Activity -> Determine the number of lines in the data below that contain the string "side", and respond with that number alone.

[Dataset records]
[Start of Attachment]

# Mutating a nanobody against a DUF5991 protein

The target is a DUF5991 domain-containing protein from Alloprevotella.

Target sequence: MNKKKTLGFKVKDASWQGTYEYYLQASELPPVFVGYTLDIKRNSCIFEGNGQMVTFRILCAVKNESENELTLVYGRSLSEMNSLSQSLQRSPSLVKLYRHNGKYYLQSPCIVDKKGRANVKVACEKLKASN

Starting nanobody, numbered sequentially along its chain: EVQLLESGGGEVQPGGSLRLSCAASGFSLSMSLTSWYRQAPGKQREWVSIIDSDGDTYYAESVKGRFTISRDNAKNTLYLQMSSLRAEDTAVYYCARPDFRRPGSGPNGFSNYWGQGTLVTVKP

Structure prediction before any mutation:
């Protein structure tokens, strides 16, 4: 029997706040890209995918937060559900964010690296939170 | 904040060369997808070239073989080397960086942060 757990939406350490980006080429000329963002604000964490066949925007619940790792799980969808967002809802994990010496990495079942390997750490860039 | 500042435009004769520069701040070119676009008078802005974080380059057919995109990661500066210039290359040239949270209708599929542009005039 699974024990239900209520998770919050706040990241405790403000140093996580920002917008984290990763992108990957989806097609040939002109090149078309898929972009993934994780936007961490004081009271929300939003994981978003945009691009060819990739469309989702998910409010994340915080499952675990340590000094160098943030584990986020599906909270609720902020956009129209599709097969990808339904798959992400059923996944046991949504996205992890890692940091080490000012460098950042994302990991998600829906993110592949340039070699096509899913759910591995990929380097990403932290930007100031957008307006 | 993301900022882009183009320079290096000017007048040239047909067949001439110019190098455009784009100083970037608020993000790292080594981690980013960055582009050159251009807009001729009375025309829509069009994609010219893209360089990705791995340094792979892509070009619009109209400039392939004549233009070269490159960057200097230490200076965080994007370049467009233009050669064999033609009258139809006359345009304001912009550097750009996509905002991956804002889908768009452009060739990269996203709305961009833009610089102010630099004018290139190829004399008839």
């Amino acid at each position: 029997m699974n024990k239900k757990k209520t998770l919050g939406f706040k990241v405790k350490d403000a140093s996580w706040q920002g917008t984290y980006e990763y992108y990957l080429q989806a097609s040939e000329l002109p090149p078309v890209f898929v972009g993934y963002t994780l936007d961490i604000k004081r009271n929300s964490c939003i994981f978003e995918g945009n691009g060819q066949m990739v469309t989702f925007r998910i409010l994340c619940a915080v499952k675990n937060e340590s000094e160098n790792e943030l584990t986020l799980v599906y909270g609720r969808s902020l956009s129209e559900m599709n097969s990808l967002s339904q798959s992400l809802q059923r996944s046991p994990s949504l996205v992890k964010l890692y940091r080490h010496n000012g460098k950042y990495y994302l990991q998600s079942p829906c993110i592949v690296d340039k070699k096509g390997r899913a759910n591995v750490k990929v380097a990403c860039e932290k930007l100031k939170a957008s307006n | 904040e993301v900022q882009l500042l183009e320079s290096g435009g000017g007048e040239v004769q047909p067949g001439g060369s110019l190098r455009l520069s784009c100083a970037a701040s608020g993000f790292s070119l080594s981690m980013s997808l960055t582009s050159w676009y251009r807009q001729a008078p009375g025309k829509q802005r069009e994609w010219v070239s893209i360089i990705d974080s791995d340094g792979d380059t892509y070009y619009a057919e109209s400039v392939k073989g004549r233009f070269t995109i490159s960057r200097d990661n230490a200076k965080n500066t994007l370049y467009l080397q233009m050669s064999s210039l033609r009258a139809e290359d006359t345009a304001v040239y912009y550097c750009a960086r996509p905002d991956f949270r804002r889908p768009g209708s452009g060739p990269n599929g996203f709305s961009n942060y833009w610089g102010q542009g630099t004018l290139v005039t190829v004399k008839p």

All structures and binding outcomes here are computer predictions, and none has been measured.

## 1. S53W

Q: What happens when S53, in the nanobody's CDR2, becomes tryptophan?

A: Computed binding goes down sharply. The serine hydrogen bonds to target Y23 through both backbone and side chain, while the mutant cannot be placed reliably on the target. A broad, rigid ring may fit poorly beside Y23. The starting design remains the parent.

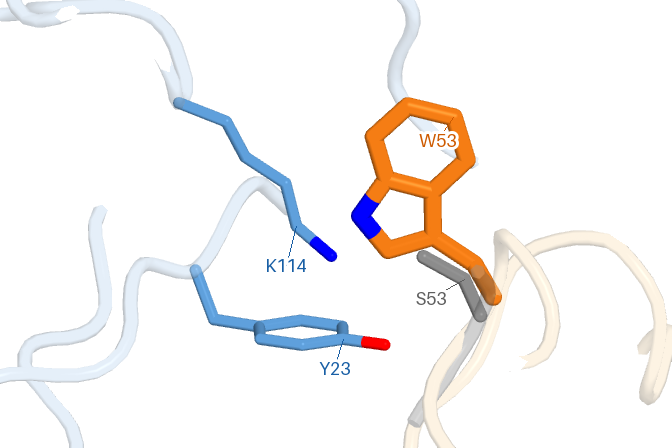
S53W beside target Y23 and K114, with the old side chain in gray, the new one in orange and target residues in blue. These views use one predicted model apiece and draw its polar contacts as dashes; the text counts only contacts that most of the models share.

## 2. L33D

[End of Attachment]

Final answer -> 2